Por ejemplo, el consumo de luteína, principal carotenoide del trigo duro, está relacionado con una disminución del riesgo de padecer la degradación macular asociada a la edad, que causa la pérdida progresiva de la visión en personas mayores. De ahí que también se esté trabajando en la modificación del perfil de carotenoides de trigo y en estudiar cómo afecta el cambio climático a la calidad del trigo”.

Manipulación cromosómica

Investigadoras del IAS también trabajan en el incremento de la eficiencia de la mejora mediante la manipulación cromosómica. Estas investigaciones incluyen esfuerzos para el desarrollo de trigo híbrido aprovechando sistemas de androesterilidad, bien citoplásmica, o bien termo-sensible.

Otros estudios se enfocan en el estudio de la meiosis para incrementar la eficiencia de la mejora de trigo.
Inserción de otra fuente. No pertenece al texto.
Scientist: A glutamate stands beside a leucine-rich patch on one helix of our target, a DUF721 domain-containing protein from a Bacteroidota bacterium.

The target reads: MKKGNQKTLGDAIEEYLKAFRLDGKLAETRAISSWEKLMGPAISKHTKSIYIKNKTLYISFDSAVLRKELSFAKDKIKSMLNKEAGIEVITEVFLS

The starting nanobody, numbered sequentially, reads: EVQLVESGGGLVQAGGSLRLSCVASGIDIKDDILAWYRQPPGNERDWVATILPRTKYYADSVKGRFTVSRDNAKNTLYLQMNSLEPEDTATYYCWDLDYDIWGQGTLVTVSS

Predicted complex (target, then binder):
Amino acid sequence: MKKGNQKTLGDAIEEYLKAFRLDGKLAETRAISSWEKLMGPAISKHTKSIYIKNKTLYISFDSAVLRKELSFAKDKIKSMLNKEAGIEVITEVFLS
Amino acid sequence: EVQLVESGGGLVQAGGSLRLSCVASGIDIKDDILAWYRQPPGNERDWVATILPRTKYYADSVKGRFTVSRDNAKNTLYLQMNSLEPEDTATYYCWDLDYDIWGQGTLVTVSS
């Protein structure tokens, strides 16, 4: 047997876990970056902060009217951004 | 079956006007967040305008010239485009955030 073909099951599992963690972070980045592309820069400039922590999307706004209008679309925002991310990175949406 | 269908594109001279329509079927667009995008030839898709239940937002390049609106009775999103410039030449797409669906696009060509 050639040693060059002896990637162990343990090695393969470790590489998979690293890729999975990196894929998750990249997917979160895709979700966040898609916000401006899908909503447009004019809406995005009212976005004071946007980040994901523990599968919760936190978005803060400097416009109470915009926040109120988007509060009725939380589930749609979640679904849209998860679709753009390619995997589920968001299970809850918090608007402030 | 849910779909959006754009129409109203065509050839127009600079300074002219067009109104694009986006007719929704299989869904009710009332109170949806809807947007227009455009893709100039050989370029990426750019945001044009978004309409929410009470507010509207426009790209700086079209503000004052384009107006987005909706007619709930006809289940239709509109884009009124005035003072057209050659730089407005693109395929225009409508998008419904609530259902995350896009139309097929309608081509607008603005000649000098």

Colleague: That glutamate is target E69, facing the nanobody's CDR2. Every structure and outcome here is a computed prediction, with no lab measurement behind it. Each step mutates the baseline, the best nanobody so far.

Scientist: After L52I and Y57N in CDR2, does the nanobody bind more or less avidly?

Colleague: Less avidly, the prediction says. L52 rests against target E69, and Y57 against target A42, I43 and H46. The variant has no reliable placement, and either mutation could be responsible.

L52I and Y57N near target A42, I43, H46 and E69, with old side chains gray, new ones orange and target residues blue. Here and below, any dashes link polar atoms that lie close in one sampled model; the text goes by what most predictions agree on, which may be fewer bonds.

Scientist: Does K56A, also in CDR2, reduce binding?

Por ejemplo, los estudios con el gen meiótico ZIP4 han supuesto un gran avance para la incorporación de genes provenientes de especies silvestres a trigo.

Del mismo modo, estudios recientes de caracterización de las regiones teloméricas y subteloméricas del trigo, llevados a cabo en el IAS han encontrado una variación estructural en los telómeros mayor de lo que se pensaba.

Por otro lado, los subtelómeros se caracterizan por ser regiones ricas en genes y elementos móviles, convirtiéndose en objetivos estratégicos para los programas de mejora. Estos resultados abren la puerta a nuevas estrategias de mejora genética más precisas y eficientes.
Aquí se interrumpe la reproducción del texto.